突然想起煎餅老頭兒的話,在沙層中央,留給我一樣東西。雖然沒有驗明,但我相信這不會有假,地下數十米,必定藏有東西。可現在還不能挖出來看,一來不易再動干戈,再挖就可能引起別人的注意了,我可不想因爲這個把墓穴暴漏了,還有裏面的珠子。二來,我不相信關雙羽的手段,我怕**毀了裏面的東西,那就得不償失了。

既然知道地下有東西,那就讓它跟珠子一起,在那兒躺着吧。只要我不說,就沒人知道,埋在地下或許是最安全的。

下課之後,趕忙給孟琪回過電話,上課的時候,已經掛了三個他打來的電話。

麻煩事總是跟隨着孟琪,好像他一打電話,我就有種不祥的預感。

“喂,孟琪,有事?”見他這麼急,我肯定不是什麼好事。

“玉兒,這幾天你們幾個小心一些,可能會有一場暴風雨。”孟琪語氣沉重,話筒中聽出,他很不開心。

“什麼暴風雨,你說清楚一點。

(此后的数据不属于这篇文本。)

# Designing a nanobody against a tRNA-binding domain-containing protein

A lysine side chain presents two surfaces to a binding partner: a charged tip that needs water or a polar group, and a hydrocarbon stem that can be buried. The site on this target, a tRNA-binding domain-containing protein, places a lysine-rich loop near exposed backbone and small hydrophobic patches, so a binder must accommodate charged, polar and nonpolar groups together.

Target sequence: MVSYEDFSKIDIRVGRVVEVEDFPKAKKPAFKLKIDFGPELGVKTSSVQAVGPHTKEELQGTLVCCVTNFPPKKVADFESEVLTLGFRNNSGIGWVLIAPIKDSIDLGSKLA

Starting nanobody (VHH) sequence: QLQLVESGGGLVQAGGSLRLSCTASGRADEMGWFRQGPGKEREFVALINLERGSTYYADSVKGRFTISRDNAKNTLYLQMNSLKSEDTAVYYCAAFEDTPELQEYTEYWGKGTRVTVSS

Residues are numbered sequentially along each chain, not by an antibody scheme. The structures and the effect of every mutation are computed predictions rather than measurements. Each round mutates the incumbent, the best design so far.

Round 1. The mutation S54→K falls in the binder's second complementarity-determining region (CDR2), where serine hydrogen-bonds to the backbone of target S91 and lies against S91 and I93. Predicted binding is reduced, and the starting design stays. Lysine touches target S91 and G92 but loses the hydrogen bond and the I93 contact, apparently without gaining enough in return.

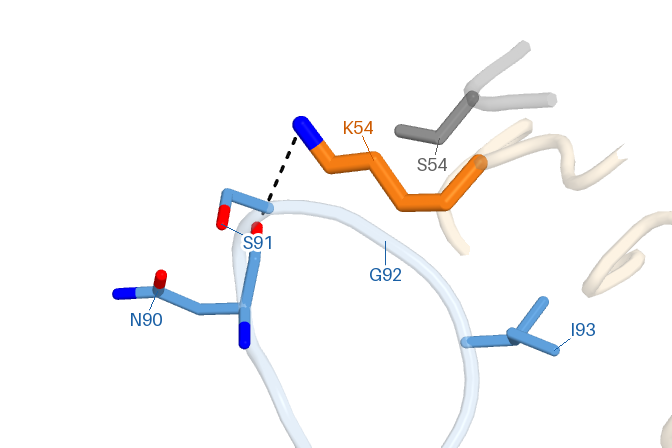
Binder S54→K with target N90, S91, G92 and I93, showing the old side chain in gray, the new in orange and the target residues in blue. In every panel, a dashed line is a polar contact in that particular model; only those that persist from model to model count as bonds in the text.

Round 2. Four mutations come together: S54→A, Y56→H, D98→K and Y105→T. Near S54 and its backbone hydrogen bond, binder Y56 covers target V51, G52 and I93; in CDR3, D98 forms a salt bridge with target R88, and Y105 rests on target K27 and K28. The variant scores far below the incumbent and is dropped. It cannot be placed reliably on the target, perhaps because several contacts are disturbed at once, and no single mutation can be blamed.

”我趕忙問道,提醒我們小心,自然跟我們有關,不問清楚了,心裏不會踏實。

“方浩死了。”孟琪低聲說道。

“什麼時候的事?”我這才明白孟琪口中的暴風雨是什麼,方家的少公子,二十來歲,死於非命,方家必定要血債血償。

“昨天晚上。”

“你乾的?”

“恩。”孟琪倒沒有對我隱瞞,這個時候還會想着給我報信,原因可能有兩個,一是,雖然方浩死了,但還沒有查到是誰下的手,我們兩家都跟方家二兄弟有矛盾,方家要報復,必定先拿我們開刀,沒查明事實真相之前,我們兩家誰都跑不了。第二個是,孟琪害怕了,可能他最初的目的,只是爲了報復方浩,卻沒想到事情搞的這麼大,他沒辦法收場了,跟我說實話,其實也可以理解是,他想求我幫忙。

孟家說到底,沒多大勢力,開了一家人間娛樂城,根本拿不出手。方家想辦他,分分鐘的事兒。孟琪給他老子闖了這麼大的禍,這回是真兜不住了。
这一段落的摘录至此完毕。